@SamareshSingh, who has been active in the sync has made his first major contribution with an implementation of GitHub - bemanproject/span: A Beman implementation of std::span (C++20) and contributes to bemanproject/beman#198 · GitHub . I’ve done some initial reviews and experiments and it looks good so far.
There’s a handful of papers to improve span in both 26 and 29. I find span to be an immensly useful tool in everyday production tool so I’m thrilled we have in implementation that we can experiment with and improve this library. Thanks again @SamareshSingh !
2 Likes
This is great! Thanks for this contribution @SamareshSingh.
Would you be willing to accept PRs that make this usable from C++17? I think it’ll be relatively minimal.
I was encouraging the other direction so he didn’t have to jump through enable_if hoops – but I can understand why you’d want this 
What would be the purpose of beman.span?
See the repo – there’s several proposed new features for span and the repo implements them.

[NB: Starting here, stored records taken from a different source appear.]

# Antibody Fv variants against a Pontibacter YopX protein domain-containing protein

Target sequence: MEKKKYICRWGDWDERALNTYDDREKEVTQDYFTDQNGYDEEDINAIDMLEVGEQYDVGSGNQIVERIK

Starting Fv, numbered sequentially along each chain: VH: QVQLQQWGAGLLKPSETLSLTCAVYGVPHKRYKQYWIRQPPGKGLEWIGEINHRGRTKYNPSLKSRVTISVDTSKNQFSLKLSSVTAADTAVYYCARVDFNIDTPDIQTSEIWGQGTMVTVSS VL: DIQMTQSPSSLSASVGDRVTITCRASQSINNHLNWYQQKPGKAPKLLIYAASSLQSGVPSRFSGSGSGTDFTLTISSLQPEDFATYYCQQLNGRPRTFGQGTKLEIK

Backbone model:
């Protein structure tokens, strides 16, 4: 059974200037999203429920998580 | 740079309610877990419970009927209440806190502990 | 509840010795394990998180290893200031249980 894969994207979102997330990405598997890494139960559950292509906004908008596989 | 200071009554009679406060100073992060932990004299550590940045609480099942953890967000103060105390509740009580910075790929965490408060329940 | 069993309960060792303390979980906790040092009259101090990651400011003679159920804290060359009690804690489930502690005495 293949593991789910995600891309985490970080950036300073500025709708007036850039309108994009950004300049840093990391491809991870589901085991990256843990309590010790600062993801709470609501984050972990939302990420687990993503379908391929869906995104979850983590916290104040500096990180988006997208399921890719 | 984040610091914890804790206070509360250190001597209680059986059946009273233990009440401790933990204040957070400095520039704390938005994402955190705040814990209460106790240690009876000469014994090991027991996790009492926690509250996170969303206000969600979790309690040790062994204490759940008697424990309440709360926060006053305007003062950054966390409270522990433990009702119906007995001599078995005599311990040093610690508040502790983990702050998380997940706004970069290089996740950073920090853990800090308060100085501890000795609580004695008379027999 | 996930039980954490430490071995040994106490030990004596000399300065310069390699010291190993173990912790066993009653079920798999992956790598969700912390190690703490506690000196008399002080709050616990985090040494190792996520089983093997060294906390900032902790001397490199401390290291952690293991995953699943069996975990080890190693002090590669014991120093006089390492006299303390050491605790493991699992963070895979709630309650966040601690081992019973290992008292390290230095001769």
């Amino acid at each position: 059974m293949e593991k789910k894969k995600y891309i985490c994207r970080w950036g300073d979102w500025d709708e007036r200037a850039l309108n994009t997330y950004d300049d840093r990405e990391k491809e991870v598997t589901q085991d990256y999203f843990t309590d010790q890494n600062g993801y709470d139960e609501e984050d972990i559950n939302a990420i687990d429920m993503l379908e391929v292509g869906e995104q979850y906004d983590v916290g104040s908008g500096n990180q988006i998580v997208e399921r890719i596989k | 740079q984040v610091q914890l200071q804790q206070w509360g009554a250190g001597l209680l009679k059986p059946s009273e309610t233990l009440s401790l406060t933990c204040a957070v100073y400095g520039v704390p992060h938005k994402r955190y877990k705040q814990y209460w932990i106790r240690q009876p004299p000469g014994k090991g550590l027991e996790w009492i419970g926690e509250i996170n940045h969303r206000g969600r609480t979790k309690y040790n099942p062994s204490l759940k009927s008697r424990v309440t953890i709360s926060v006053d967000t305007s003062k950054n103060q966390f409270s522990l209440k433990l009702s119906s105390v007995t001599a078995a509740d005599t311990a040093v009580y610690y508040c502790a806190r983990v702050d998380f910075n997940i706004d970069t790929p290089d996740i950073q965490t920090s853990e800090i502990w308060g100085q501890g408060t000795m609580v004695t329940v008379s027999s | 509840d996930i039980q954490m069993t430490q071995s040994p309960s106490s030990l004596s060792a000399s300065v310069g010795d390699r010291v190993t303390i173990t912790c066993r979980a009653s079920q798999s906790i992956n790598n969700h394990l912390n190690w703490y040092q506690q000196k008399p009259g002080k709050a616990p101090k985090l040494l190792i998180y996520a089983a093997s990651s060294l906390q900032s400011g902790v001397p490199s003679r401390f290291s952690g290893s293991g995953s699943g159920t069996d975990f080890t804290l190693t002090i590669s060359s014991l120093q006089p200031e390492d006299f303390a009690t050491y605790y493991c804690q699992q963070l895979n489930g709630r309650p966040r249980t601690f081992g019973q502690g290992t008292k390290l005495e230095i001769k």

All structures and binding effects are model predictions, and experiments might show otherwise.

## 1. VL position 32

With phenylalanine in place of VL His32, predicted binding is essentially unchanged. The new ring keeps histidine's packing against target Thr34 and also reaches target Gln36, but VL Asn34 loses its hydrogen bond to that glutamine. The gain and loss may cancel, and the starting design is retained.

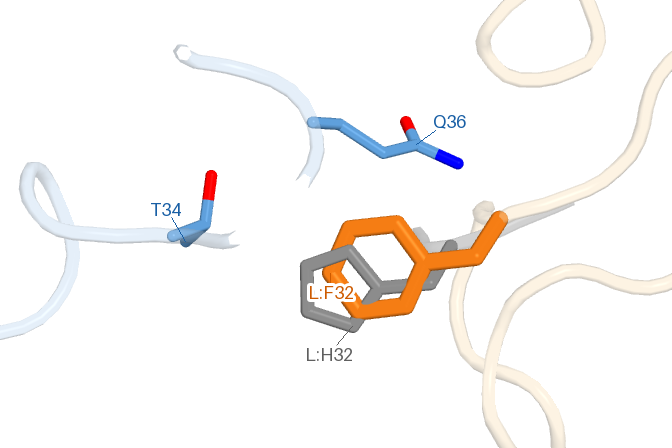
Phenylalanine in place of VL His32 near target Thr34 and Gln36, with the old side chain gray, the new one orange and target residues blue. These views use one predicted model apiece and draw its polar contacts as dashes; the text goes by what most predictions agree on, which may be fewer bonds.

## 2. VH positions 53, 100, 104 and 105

I was looking at the README but it doesn’t list the new features it implements. It does link to cppreference, which says that at is a C++26 feature, so I assumed this was one of them.
Although on second look, it also links to Create an implementation of span · Issue #198 · bemanproject/beman · GitHub which in its last comment has links to PRs with the new features.
Anyway. The reason this is interesting is that the Beman lifecycle says that a Beman library is retired two cycles after it’s accepted into the standard. But span was accepted in C++20, so it would have been retired in 2026.
So this is an interesting example of why the lifecycle doesn’t quite work in practice; a standard component may get (and in fact they do get) additions three or four cycles later, sometimes even five or six cycles later.
yep, fair point. The map api changes will be in the same boat. And, in fact we ended up having that discussion yesterday (we’re at c++now currently). We basically settled on the idea that well we could retire something and then if needed “unretire it” if there’s a need to add new features. Also, we can change our policy if there’s widespread demand for something to stay officially in Beman. But to be clear, the intent was never to kill the repo even if it’s in a retired state.
One other related discussion that came up is should libraries have a switch that uses the std:: version by default if it’s available. That might have usability concerns, but something we should consider non-the-less.
This can easily become a problem if done for an interface type like span, because now a library API can change depending on whether it’s compiled with or without the switch.
We’ve been over these same things in Boost, and there are no easy answers.